Igor has been a coach in the US since his 1990 defection. He had amazing success for a US coach within 5 years, while partnered with Liz Coates. In 1998, they won "US Coach of the Year".
Marina only began with Igor in 2001.
In the 1990 to 2001 time frame he coached:
Jamie Silverstein and Justin Pekarek up till 2000 when they retired. (Jr World Champs, bronze at 4CC's, 2nd US Nationals
Punsalan & Swallow (long term US champions) till they retired in 1998. They were some of his very first students. Gorsha Sur, who defected at the same time Igor defected, recommended Igor as a coach to Liz & Jerrod.
Lang & Tchernyshev
Belbin & Agosto (2nd & 3rd at World Juniors prior to Marina's arrival, )
Joseph & Butler (2nd US Nationals 1998) World Junior Champs 1998
Eve Chalom & Matthew Gates (US silver medallists). This is particularly notable as Eve Chalom is almost entirely deaf, due to an accident in childhood.
And let's talk, in management in the US, you can be fired at a complete whim. Yes, it is most popular to fire people during mergers, but it can occur any time.
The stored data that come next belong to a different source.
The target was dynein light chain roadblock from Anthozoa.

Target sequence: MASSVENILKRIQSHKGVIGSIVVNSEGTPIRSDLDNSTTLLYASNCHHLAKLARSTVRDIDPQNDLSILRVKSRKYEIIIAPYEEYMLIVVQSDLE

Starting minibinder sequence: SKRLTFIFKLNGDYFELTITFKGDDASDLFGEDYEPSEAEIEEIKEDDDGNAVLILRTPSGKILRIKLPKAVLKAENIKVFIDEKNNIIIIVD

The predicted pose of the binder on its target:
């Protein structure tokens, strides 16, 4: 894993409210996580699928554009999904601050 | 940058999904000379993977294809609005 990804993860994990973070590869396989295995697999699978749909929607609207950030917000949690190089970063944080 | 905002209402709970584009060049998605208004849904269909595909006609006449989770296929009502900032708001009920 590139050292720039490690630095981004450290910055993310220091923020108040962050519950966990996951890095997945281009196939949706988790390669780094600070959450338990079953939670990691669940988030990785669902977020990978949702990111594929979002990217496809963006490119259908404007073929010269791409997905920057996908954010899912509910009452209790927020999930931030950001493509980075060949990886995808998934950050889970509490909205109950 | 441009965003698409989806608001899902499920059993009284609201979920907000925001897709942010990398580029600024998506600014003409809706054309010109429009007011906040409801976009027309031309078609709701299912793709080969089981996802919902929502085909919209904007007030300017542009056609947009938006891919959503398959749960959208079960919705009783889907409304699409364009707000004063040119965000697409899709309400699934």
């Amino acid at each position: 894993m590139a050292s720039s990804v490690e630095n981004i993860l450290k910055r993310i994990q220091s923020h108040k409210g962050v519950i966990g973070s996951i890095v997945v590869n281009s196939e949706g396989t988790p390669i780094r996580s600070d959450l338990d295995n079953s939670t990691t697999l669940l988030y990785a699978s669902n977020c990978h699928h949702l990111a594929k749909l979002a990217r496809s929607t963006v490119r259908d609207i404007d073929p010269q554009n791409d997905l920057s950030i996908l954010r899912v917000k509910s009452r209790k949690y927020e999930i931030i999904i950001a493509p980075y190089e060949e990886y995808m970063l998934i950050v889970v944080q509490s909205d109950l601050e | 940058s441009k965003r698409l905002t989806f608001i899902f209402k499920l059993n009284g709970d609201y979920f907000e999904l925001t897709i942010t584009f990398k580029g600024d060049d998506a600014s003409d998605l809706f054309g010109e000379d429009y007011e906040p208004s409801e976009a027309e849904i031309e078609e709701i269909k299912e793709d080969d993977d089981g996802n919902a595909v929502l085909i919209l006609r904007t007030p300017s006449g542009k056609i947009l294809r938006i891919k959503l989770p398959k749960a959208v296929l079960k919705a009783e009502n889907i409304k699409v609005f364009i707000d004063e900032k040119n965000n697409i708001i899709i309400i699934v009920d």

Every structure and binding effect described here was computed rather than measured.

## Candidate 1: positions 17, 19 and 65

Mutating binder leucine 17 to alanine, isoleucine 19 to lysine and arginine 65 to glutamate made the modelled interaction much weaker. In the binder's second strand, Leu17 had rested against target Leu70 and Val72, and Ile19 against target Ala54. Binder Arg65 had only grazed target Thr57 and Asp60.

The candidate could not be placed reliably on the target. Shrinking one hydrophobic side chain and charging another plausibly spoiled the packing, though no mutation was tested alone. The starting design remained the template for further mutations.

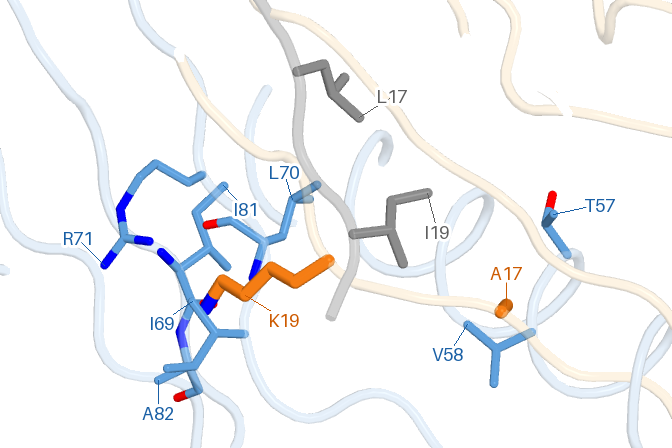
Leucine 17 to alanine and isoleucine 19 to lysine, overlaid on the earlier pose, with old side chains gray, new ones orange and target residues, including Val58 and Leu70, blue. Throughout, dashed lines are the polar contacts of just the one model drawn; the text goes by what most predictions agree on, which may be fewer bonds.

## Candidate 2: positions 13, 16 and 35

A famous firing, from which I think the USA slang word to fire came from:
http://www.rightattitudes.com/2010/02/03/folklore-origin-expression-you-are-fired/
However, legend has it that the term originated in the 1910s at the National Cash Register (NCR) Company.
NCR founder John Henry Patterson (1844–1922) is widely recognized as the pioneer of sales management and for developing formal methods for training and assessing salespersons. Nevertheless, Patterson, for all his genius, was quirky. He was obsessed with total control of everything around him. He imposed his personal values on employees. As a food and fitness fanatic, he had employees weighed every six months. He often dismissed employees for trivial reasons just to break their self-confidence and recruited them back soon after.
John Patterson’s employees and customers branded him abusive and confrontational. Patterson once dismissed an executive by asking him to visit a customer. When the executive drove back to NCR headquarters, he observed his desk tossed out into the lawn. Right on time, his desk burst out into flames. He was “fired.”
Thomas Watson Sr. was “fired” by NCR
Famously, NCR’s star sales executive Thomas Watson Sr. met a similar fate. In 1914, Watson argued that NCR’s dominant product, mechanical cash registers, would soon go obsolete. He proposed that NCR develop electric cash registers. Peterson resisted the idea. He demanded that Watson focus on nothing but sales and not worry about innovation. Following an argument at a meeting, Patterson dismissed Watson. In a fit of anger, Patterson had workers carry Watson’s desk outside and had it lit on fire. Thomas Watson Sr. was thus “fired.” Thomas Watson Sr. then joined a smaller competitor, Computing-Tabulating-Recording Company (C-T-R,) which soon grew into International Business Machines (IBM.) Thomas Watson Sr. led IBM for forty years and turned IBM into the world’s leading technology company.
Apparently, the experience was extremely traumatic for Watson. He forbade firing at IBM for anything much other than felonies and incompetence so blatant that managers had to go through a process so Byzantine that it was referred to as "loading the silver bullet." Even during the Depression, there were no layoffs (i.e. mass firings). In fact, a manager who fired people because of cost was himself fired for disobeying the directive on firing.